> [About this exercise]
Once the line with "The target is" is found in the entries below, print it and each following line exactly, stopping after the line with "In silico complex, binder"; print nothing else.

[Items from a data source]
--- START ---
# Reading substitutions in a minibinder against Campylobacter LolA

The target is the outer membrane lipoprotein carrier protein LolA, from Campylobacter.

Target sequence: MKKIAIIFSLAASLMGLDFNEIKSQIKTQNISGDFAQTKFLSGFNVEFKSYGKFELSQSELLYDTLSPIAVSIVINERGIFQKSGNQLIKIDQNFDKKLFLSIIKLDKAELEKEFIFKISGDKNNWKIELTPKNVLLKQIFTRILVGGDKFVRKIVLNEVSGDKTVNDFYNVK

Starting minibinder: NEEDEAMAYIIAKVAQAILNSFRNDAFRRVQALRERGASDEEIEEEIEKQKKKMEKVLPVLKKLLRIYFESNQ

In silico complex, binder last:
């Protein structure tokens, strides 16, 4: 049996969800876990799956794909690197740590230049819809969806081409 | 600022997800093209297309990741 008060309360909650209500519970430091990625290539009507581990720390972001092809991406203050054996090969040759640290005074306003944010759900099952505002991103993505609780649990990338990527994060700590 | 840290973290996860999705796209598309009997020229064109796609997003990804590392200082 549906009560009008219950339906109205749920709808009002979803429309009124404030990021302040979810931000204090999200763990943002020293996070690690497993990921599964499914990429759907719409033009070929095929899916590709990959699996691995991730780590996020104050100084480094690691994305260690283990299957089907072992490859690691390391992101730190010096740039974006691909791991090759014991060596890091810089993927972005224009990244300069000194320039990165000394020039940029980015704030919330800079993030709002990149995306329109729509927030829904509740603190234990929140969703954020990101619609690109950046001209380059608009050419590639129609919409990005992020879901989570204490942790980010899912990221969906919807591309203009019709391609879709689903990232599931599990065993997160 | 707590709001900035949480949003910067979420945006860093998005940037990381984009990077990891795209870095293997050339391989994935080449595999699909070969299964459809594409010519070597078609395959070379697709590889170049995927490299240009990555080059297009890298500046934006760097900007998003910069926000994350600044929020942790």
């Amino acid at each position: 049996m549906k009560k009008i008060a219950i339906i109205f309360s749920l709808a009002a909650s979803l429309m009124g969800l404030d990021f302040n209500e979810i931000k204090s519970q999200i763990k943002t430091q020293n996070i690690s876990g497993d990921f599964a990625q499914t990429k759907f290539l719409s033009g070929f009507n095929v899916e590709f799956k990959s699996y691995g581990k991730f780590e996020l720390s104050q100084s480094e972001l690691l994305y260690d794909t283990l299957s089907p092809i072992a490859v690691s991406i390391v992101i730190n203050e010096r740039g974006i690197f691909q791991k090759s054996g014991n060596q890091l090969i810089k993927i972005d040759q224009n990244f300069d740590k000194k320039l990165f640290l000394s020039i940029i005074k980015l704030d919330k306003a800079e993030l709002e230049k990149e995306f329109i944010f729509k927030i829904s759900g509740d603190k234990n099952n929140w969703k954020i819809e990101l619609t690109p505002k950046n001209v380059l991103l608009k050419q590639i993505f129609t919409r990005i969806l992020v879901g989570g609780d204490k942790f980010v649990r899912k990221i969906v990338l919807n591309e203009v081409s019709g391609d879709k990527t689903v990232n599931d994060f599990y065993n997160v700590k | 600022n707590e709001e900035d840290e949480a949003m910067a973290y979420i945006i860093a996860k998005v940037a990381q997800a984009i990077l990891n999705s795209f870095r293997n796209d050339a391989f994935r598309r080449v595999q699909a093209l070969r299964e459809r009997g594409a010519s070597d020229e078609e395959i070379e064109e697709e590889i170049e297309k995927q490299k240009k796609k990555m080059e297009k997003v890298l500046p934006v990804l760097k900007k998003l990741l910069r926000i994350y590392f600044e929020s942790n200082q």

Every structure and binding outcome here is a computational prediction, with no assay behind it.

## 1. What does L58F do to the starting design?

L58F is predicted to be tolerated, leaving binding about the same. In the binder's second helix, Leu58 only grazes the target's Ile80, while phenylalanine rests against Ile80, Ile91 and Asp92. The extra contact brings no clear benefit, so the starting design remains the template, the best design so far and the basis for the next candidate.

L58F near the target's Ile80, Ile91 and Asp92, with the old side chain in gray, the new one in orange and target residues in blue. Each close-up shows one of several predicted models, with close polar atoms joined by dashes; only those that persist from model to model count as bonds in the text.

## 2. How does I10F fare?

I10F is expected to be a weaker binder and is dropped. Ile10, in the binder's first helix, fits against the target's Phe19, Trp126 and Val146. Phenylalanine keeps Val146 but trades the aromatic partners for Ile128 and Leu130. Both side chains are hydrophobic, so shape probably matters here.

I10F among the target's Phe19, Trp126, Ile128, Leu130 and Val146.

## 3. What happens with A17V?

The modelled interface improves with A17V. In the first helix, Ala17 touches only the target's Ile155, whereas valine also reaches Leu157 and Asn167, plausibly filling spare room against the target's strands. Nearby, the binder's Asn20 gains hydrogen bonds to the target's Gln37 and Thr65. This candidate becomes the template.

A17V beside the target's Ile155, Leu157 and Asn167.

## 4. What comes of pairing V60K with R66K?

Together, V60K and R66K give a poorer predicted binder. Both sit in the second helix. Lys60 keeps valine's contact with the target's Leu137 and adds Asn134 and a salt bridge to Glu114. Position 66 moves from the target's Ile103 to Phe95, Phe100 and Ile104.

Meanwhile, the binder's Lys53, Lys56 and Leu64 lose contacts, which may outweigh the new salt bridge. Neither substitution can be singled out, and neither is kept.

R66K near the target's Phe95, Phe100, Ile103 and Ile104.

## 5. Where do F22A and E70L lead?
--- END ---
> [Solved exercise]
The target is the outer membrane lipoprotein carrier protein LolA, from Campylobacter.

Target sequence: MKKIAIIFSLAASLMGLDFNEIKSQIKTQNISGDFAQTKFLSGFNVEFKSYGKFELSQSELLYDTLSPIAVSIVINERGIFQKSGNQLIKIDQNFDKKLFLSIIKLDKAELEKEFIFKISGDKNNWKIELTPKNVLLKQIFTRILVGGDKFVRKIVLNEVSGDKTVNDFYNVK

Starting minibinder: NEEDEAMAYIIAKVAQAILNSFRNDAFRRVQALRERGASDEEIEEEIEKQKKKMEKVLPVLKKLLRIYFESNQ

In silico complex, binder last:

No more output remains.